TASK TO COMPLETE – Your answer should consist only of the lines from the line containing "L48->I near target P44." through the last line below, each repeated exactly.

[Stored records]
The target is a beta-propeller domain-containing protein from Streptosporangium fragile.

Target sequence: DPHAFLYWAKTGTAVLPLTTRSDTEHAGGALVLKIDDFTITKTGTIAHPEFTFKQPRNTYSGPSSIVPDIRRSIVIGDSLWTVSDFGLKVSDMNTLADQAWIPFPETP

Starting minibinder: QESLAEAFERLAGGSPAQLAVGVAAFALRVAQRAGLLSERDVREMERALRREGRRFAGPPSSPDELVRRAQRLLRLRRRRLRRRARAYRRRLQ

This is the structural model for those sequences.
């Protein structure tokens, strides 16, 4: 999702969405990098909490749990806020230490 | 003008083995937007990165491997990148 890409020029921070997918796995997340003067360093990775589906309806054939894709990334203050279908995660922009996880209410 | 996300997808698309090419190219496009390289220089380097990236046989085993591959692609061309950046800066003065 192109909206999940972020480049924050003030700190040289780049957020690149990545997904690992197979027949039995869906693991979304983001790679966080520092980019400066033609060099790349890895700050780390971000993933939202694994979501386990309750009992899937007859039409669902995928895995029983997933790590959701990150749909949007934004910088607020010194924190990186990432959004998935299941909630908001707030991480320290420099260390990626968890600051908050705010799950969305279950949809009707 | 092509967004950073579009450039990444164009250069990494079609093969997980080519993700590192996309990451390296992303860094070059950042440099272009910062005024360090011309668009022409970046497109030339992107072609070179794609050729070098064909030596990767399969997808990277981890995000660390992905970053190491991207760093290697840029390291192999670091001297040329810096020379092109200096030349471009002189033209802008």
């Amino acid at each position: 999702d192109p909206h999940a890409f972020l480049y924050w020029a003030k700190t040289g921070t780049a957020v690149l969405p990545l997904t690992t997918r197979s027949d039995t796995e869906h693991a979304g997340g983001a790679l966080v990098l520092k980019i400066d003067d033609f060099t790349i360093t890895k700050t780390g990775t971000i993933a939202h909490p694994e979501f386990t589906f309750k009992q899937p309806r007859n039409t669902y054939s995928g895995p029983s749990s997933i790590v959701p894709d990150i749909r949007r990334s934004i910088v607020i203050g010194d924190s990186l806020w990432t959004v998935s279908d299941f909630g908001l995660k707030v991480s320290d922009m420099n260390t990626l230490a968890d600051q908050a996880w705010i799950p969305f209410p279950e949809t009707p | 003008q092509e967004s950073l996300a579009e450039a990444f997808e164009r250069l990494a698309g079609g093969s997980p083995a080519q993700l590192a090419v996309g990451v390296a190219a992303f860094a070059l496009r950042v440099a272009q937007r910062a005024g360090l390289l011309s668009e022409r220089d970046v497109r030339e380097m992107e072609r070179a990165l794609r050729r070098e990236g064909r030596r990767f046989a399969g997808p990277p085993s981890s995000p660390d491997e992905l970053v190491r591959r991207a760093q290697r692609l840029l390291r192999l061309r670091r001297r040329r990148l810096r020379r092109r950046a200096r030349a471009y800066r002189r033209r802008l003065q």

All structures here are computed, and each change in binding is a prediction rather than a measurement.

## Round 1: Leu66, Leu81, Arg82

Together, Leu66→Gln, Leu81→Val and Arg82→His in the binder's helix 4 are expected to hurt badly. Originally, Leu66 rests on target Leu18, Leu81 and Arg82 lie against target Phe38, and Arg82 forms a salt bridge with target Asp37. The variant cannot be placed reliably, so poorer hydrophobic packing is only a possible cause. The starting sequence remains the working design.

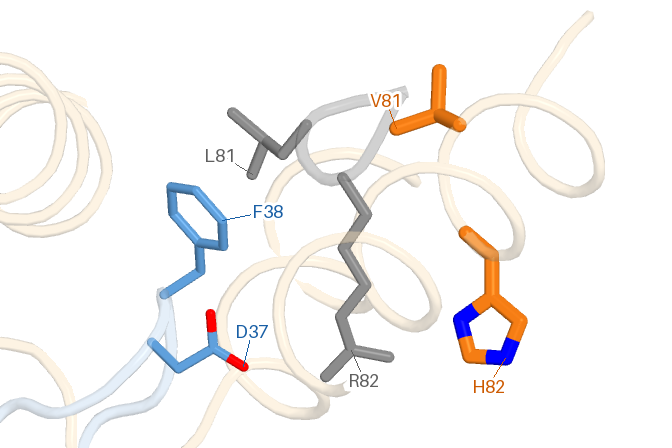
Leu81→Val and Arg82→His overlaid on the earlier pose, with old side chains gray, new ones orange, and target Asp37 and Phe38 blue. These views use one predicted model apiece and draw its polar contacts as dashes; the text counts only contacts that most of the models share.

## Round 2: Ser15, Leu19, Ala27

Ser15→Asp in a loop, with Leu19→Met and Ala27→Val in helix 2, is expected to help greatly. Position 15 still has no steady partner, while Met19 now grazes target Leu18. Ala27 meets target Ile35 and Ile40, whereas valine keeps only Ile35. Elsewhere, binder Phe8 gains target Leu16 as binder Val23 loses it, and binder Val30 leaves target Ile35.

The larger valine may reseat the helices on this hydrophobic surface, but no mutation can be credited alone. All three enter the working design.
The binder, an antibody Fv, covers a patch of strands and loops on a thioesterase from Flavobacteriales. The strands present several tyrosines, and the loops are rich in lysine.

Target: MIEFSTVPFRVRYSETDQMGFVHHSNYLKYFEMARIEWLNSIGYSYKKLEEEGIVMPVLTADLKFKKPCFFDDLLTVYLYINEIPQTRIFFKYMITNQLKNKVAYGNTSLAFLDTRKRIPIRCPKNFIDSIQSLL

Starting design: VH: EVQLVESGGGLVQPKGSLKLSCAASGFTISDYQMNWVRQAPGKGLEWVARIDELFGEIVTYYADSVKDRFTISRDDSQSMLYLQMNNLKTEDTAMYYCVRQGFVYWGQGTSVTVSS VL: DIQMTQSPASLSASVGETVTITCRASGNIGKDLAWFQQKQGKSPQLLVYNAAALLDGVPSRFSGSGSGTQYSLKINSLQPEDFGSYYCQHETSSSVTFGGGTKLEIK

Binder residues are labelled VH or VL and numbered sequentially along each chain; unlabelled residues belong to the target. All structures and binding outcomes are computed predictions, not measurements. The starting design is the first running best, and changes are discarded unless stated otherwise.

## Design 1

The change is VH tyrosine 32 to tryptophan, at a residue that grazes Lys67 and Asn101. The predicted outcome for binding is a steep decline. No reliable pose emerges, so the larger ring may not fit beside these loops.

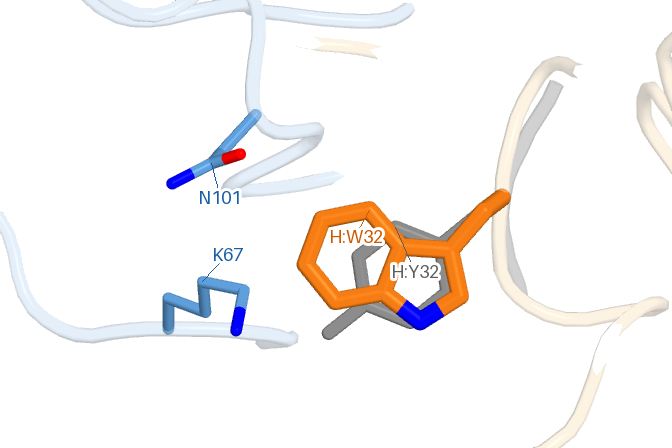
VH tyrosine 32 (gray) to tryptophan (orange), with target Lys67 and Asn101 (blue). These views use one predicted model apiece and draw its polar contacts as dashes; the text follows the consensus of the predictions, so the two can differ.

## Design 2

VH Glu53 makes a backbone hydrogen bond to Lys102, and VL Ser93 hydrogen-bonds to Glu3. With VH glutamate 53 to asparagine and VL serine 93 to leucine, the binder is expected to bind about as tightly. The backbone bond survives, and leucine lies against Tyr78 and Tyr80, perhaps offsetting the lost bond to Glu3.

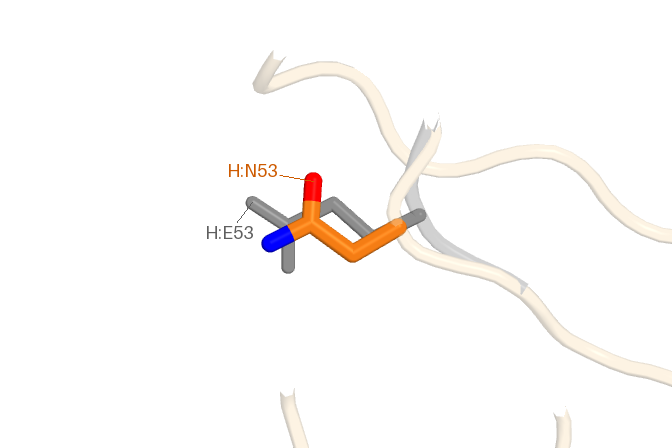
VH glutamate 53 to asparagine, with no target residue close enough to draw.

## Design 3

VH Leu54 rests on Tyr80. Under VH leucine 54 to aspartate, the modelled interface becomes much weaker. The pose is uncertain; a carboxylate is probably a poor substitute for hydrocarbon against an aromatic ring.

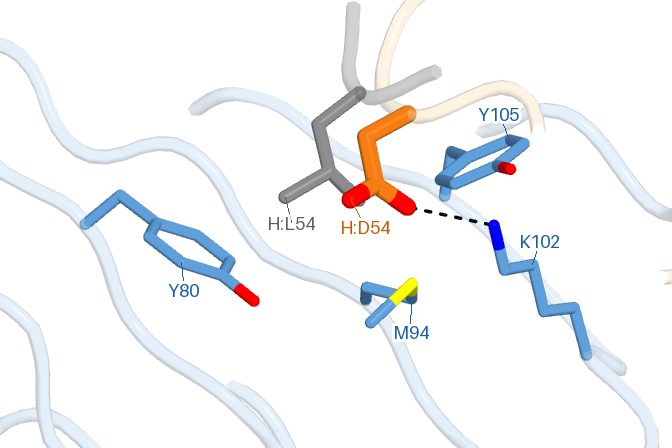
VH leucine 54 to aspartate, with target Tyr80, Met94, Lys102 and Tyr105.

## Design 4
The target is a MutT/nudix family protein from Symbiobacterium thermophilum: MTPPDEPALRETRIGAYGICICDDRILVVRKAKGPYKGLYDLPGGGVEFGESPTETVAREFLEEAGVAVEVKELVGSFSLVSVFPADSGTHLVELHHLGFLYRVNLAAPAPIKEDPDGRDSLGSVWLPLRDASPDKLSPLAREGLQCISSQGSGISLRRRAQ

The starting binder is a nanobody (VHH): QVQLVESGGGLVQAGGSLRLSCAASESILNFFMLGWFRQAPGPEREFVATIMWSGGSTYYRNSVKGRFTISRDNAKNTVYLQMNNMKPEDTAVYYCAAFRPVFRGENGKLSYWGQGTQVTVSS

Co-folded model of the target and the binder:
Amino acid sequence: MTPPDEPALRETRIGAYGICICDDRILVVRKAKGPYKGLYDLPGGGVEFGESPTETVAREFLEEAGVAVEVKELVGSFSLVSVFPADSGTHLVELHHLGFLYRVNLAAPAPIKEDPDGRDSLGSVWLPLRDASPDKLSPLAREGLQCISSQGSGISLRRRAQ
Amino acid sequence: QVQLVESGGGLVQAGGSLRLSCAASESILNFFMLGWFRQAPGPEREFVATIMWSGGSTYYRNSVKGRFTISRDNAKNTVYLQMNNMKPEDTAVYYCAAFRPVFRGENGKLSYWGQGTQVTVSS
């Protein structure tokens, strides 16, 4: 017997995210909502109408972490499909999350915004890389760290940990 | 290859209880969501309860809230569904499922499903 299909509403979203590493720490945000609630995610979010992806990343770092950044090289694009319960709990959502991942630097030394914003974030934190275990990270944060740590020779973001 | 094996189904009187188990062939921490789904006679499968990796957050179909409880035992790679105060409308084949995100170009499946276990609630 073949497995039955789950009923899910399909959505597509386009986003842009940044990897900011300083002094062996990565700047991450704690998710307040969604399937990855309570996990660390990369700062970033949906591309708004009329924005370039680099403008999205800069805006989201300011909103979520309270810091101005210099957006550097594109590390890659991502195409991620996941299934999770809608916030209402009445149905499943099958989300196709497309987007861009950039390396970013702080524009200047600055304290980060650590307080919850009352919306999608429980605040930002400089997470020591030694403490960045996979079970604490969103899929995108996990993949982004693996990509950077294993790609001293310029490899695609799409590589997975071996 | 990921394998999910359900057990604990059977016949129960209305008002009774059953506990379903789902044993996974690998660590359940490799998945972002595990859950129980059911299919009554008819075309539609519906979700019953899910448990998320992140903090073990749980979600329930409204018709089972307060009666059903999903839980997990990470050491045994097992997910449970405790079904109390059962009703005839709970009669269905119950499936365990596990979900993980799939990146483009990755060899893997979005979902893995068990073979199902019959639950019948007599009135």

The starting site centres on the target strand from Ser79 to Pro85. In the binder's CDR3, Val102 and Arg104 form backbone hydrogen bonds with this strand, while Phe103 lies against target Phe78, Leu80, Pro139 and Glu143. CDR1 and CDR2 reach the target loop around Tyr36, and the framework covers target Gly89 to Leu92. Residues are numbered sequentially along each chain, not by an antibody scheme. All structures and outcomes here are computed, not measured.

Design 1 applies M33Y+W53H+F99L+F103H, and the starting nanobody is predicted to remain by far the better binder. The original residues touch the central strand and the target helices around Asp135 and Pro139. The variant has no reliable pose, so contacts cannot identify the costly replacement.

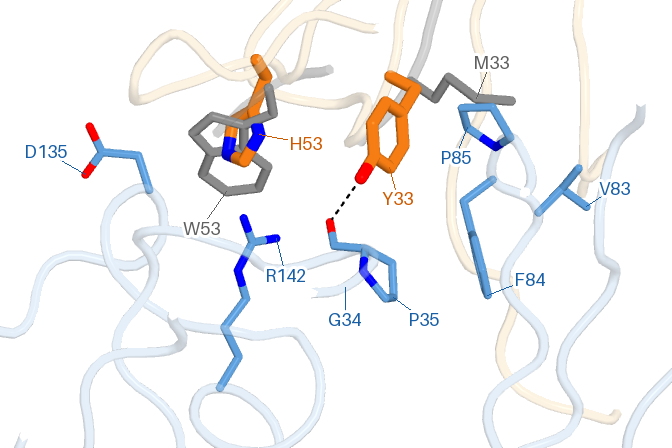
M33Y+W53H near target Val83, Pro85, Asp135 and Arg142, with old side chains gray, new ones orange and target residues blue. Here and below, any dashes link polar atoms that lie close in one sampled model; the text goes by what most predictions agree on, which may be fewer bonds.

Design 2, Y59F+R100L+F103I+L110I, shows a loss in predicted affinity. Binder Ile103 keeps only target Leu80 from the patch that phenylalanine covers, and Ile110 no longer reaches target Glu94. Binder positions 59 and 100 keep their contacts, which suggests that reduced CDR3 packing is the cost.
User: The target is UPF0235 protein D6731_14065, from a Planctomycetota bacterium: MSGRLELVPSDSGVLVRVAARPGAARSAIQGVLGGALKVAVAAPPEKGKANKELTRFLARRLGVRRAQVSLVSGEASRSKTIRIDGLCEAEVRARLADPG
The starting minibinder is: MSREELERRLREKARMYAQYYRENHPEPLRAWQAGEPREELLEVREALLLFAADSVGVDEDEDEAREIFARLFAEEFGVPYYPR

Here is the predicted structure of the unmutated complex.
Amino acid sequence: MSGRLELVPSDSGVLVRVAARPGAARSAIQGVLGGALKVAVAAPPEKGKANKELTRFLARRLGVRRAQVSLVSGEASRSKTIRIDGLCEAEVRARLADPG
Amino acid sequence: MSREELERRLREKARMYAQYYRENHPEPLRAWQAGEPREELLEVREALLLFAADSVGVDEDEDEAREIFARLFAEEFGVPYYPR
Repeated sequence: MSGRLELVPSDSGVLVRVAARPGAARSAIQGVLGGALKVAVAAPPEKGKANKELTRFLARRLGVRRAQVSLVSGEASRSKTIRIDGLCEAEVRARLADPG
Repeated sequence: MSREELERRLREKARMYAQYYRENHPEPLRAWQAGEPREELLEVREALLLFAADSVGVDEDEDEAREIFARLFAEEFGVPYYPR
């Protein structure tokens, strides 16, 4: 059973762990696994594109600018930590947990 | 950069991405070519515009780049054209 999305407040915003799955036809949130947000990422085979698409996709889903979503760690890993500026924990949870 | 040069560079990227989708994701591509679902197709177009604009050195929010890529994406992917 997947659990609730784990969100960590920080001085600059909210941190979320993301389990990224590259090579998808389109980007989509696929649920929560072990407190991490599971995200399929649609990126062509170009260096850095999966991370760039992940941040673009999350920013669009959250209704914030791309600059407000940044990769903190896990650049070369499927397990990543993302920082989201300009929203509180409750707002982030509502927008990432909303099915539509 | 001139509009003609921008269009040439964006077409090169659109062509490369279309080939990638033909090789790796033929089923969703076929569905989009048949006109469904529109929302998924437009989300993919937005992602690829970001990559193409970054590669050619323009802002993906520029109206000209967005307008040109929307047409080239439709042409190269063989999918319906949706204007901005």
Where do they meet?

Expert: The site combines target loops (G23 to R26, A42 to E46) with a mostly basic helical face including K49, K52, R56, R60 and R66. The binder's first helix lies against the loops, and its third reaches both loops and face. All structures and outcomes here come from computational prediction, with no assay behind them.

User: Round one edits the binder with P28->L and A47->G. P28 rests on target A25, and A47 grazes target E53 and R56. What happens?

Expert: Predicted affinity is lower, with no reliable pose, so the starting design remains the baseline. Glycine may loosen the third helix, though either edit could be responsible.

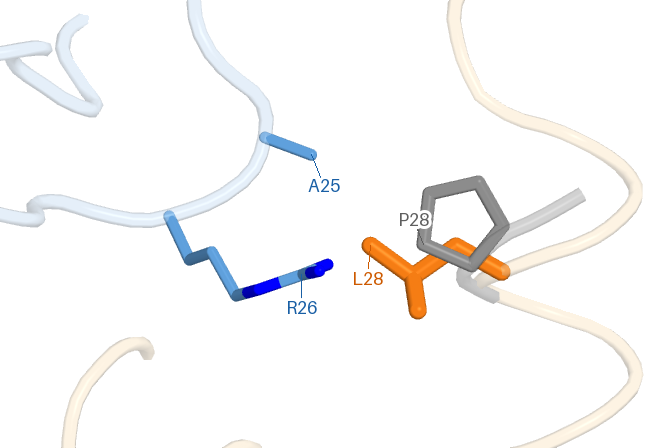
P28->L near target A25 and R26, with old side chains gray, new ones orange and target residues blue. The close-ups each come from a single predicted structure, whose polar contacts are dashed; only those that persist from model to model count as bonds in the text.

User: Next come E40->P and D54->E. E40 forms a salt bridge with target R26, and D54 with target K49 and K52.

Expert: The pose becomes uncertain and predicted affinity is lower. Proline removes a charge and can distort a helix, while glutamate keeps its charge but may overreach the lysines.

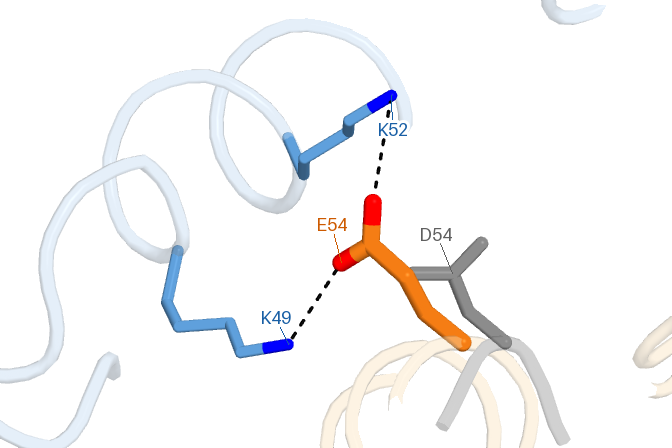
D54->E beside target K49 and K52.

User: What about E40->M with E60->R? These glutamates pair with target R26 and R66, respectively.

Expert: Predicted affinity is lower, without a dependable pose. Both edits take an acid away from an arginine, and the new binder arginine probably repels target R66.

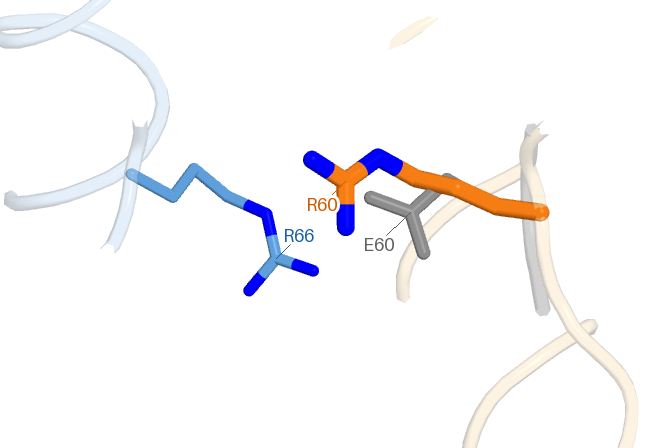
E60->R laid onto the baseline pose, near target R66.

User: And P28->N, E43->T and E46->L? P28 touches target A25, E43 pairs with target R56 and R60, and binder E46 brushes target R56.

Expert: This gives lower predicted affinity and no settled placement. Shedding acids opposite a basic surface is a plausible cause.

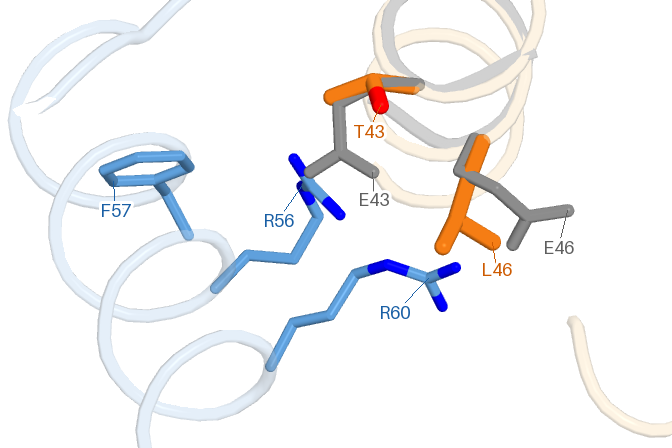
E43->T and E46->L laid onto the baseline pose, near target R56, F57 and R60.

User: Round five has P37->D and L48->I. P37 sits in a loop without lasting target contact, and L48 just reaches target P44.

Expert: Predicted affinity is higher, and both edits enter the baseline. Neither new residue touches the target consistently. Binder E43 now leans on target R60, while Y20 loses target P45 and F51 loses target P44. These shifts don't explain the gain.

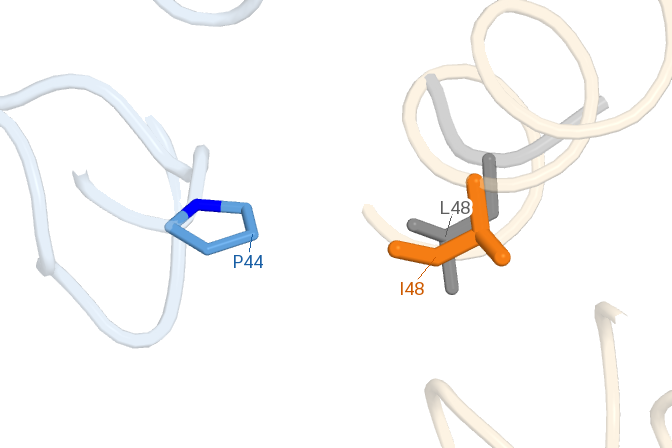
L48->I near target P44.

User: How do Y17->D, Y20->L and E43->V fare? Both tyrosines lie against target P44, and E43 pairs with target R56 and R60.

ANSWER BOX –
L48->I near target P44.

User: How do Y17->D, Y20->L and E43->V fare? Both tyrosines lie against target P44, and E43 pairs with target R56 and R60.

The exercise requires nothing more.